Start of Block
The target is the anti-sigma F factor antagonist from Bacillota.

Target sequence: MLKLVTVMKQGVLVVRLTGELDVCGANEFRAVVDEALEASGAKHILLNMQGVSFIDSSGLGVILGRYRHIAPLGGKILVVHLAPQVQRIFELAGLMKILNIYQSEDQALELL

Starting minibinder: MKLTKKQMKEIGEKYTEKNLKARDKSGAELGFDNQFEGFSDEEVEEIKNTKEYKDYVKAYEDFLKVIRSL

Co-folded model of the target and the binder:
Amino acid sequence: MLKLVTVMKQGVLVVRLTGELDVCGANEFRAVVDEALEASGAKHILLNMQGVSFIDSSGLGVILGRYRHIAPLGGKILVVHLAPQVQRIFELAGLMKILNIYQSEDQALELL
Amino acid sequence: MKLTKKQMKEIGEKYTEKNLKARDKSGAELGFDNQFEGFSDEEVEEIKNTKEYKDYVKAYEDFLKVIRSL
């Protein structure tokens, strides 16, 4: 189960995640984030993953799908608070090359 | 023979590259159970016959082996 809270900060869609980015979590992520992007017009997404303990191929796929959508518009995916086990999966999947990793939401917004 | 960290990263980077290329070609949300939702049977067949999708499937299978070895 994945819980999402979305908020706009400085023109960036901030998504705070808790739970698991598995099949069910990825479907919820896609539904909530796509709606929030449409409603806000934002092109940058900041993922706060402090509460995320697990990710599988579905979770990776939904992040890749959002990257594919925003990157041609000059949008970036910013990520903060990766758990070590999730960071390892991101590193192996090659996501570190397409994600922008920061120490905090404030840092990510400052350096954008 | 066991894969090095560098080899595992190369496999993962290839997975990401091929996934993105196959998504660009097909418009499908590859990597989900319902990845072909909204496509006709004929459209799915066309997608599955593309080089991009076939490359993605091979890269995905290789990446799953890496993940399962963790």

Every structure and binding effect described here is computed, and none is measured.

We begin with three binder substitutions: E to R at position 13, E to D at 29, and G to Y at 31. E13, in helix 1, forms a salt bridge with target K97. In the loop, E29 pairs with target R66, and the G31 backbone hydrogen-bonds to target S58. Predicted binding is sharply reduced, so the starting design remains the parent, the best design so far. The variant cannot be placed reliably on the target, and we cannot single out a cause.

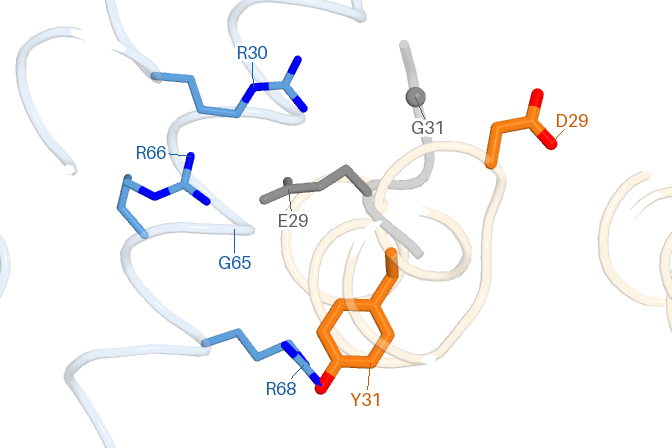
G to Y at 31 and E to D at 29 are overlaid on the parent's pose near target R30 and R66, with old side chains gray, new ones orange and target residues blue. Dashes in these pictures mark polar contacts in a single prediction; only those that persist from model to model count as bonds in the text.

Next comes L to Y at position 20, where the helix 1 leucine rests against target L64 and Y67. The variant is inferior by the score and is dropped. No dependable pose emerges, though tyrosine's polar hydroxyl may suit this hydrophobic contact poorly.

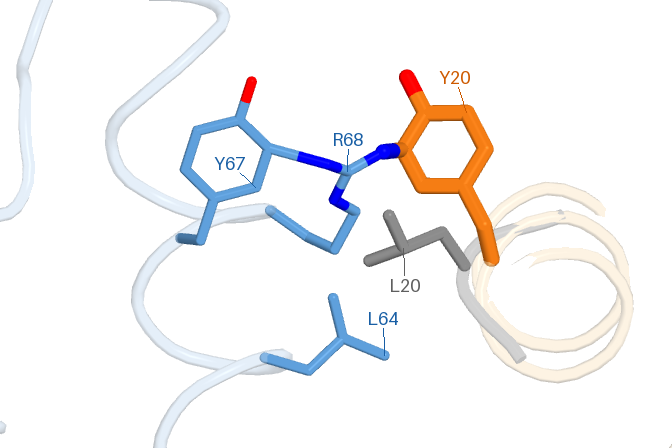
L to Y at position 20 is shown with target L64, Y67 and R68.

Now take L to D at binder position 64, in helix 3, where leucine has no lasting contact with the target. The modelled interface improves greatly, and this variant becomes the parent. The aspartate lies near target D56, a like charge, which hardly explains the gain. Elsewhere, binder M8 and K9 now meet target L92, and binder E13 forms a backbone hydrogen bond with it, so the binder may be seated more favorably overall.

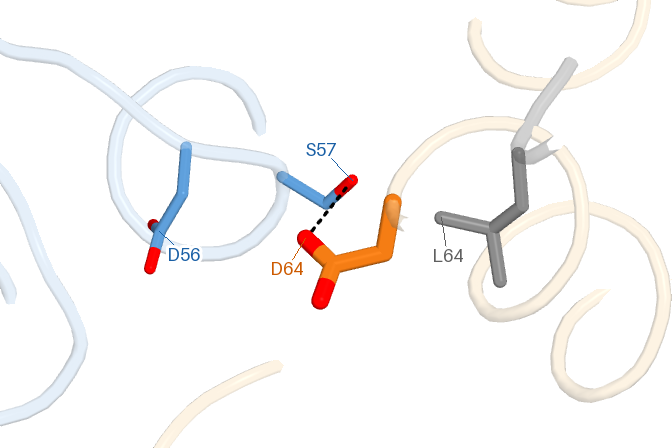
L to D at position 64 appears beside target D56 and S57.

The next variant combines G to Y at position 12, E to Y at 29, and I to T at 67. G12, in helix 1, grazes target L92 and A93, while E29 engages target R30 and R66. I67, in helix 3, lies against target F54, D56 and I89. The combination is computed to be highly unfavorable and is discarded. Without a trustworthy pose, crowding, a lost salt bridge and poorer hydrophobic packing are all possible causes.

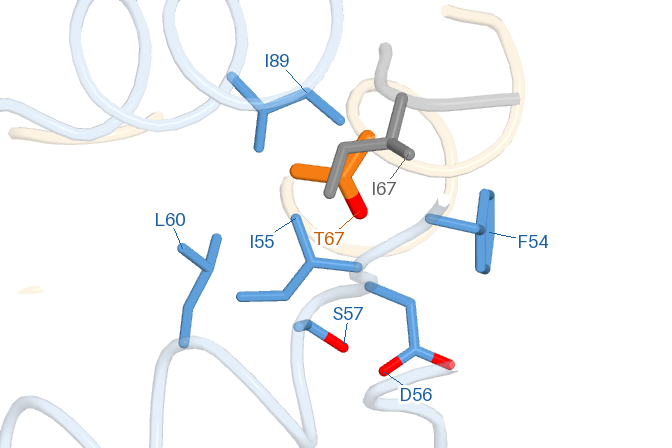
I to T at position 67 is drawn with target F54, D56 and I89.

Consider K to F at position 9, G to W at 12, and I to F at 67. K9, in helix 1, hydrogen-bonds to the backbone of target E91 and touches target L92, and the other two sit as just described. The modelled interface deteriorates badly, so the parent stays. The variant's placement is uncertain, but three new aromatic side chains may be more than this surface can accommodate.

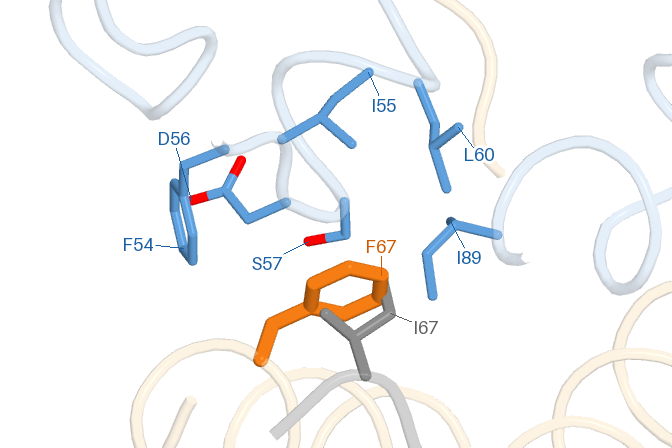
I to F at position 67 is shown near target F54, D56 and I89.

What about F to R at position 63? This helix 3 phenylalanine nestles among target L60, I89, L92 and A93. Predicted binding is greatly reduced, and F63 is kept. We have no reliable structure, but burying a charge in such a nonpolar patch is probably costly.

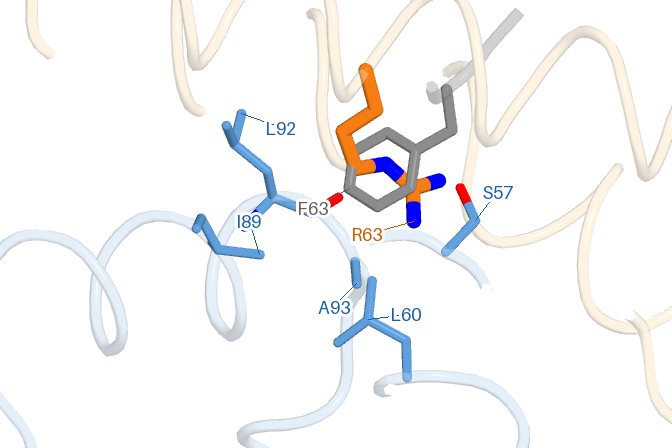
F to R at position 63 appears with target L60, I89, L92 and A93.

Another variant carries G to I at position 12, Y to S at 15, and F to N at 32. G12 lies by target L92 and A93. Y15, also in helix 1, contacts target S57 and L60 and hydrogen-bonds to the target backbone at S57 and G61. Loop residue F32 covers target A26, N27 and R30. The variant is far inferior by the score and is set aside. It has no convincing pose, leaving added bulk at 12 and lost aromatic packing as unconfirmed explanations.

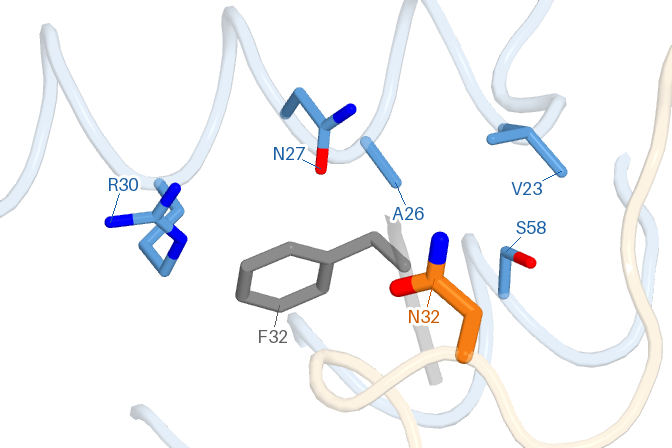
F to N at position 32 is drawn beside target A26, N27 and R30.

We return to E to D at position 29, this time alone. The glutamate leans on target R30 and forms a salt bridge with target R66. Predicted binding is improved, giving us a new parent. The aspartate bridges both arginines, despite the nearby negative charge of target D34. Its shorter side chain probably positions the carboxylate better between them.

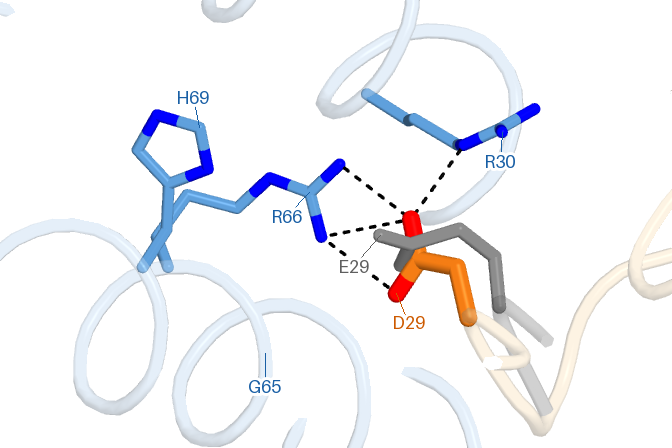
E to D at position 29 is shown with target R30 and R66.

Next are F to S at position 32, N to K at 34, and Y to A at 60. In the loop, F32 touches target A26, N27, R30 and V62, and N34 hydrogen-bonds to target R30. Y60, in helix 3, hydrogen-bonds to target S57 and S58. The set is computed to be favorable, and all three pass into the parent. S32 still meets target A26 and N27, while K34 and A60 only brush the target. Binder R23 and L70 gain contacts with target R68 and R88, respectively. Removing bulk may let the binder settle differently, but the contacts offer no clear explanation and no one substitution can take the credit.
End of Block
▶ [What you have to do]
In your copy of the material, every word must match and no image should appear.

▶ [Exercise result]
The target is the anti-sigma F factor antagonist from Bacillota.

Target sequence: MLKLVTVMKQGVLVVRLTGELDVCGANEFRAVVDEALEASGAKHILLNMQGVSFIDSSGLGVILGRYRHIAPLGGKILVVHLAPQVQRIFELAGLMKILNIYQSEDQALELL

Starting minibinder: MKLTKKQMKEIGEKYTEKNLKARDKSGAELGFDNQFEGFSDEEVEEIKNTKEYKDYVKAYEDFLKVIRSL

Co-folded model of the target and the binder:
Amino acid sequence: MLKLVTVMKQGVLVVRLTGELDVCGANEFRAVVDEALEASGAKHILLNMQGVSFIDSSGLGVILGRYRHIAPLGGKILVVHLAPQVQRIFELAGLMKILNIYQSEDQALELL
Amino acid sequence: MKLTKKQMKEIGEKYTEKNLKARDKSGAELGFDNQFEGFSDEEVEEIKNTKEYKDYVKAYEDFLKVIRSL
């Protein structure tokens, strides 16, 4: 189960995640984030993953799908608070090359 | 023979590259159970016959082996 809270900060869609980015979590992520992007017009997404303990191929796929959508518009995916086990999966999947990793939401917004 | 960290990263980077290329070609949300939702049977067949999708499937299978070895 994945819980999402979305908020706009400085023109960036901030998504705070808790739970698991598995099949069910990825479907919820896609539904909530796509709606929030449409409603806000934002092109940058900041993922706060402090509460995320697990990710599988579905979770990776939904992040890749959002990257594919925003990157041609000059949008970036910013990520903060990766758990070590999730960071390892991101590193192996090659996501570190397409994600922008920061120490905090404030840092990510400052350096954008 | 066991894969090095560098080899595992190369496999993962290839997975990401091929996934993105196959998504660009097909418009499908590859990597989900319902990845072909909204496509006709004929459209799915066309997608599955593309080089991009076939490359993605091979890269995905290789990446799953890496993940399962963790």

Every structure and binding effect described here is computed, and none is measured.

We begin with three binder substitutions: E to R at position 13, E to D at 29, and G to Y at 31. E13, in helix 1, forms a salt bridge with target K97. In the loop, E29 pairs with target R66, and the G31 backbone hydrogen-bonds to target S58. Predicted binding is sharply reduced, so the starting design remains the parent, the best design so far. The variant cannot be placed reliably on the target, and we cannot single out a cause.

G to Y at 31 and E to D at 29 are overlaid on the parent's pose near target R30 and R66, with old side chains gray, new ones orange and target residues blue. Dashes in these pictures mark polar contacts in a single prediction; only those that persist from model to model count as bonds in the text.

Next comes L to Y at position 20, where the helix 1 leucine rests against target L64 and Y67. The variant is inferior by the score and is dropped. No dependable pose emerges, though tyrosine's polar hydroxyl may suit this hydrophobic contact poorly.

L to Y at position 20 is shown with target L64, Y67 and R68.

Now take L to D at binder position 64, in helix 3, where leucine has no lasting contact with the target. The modelled interface improves greatly, and this variant becomes the parent. The aspartate lies near target D56, a like charge, which hardly explains the gain. Elsewhere, binder M8 and K9 now meet target L92, and binder E13 forms a backbone hydrogen bond with it, so the binder may be seated more favorably overall.

L to D at position 64 appears beside target D56 and S57.

The next variant combines G to Y at position 12, E to Y at 29, and I to T at 67. G12, in helix 1, grazes target L92 and A93, while E29 engages target R30 and R66. I67, in helix 3, lies against target F54, D56 and I89. The combination is computed to be highly unfavorable and is discarded. Without a trustworthy pose, crowding, a lost salt bridge and poorer hydrophobic packing are all possible causes.

I to T at position 67 is drawn with target F54, D56 and I89.

Consider K to F at position 9, G to W at 12, and I to F at 67. K9, in helix 1, hydrogen-bonds to the backbone of target E91 and touches target L92, and the other two sit as just described. The modelled interface deteriorates badly, so the parent stays. The variant's placement is uncertain, but three new aromatic side chains may be more than this surface can accommodate.

I to F at position 67 is shown near target F54, D56 and I89.

What about F to R at position 63? This helix 3 phenylalanine nestles among target L60, I89, L92 and A93. Predicted binding is greatly reduced, and F63 is kept. We have no reliable structure, but burying a charge in such a nonpolar patch is probably costly.

F to R at position 63 appears with target L60, I89, L92 and A93.

Another variant carries G to I at position 12, Y to S at 15, and F to N at 32. G12 lies by target L92 and A93. Y15, also in helix 1, contacts target S57 and L60 and hydrogen-bonds to the target backbone at S57 and G61. Loop residue F32 covers target A26, N27 and R30. The variant is far inferior by the score and is set aside. It has no convincing pose, leaving added bulk at 12 and lost aromatic packing as unconfirmed explanations.

F to N at position 32 is drawn beside target A26, N27 and R30.

We return to E to D at position 29, this time alone. The glutamate leans on target R30 and forms a salt bridge with target R66. Predicted binding is improved, giving us a new parent. The aspartate bridges both arginines, despite the nearby negative charge of target D34. Its shorter side chain probably positions the carboxylate better between them.

E to D at position 29 is shown with target R30 and R66.

Next are F to S at position 32, N to K at 34, and Y to A at 60. In the loop, F32 touches target A26, N27, R30 and V62, and N34 hydrogen-bonds to target R30. Y60, in helix 3, hydrogen-bonds to target S57 and S58. The set is computed to be favorable, and all three pass into the parent. S32 still meets target A26 and N27, while K34 and A60 only brush the target. Binder R23 and L70 gain contacts with target R68 and R88, respectively. Removing bulk may let the binder settle differently, but the contacts offer no clear explanation and no one substitution can take the credit.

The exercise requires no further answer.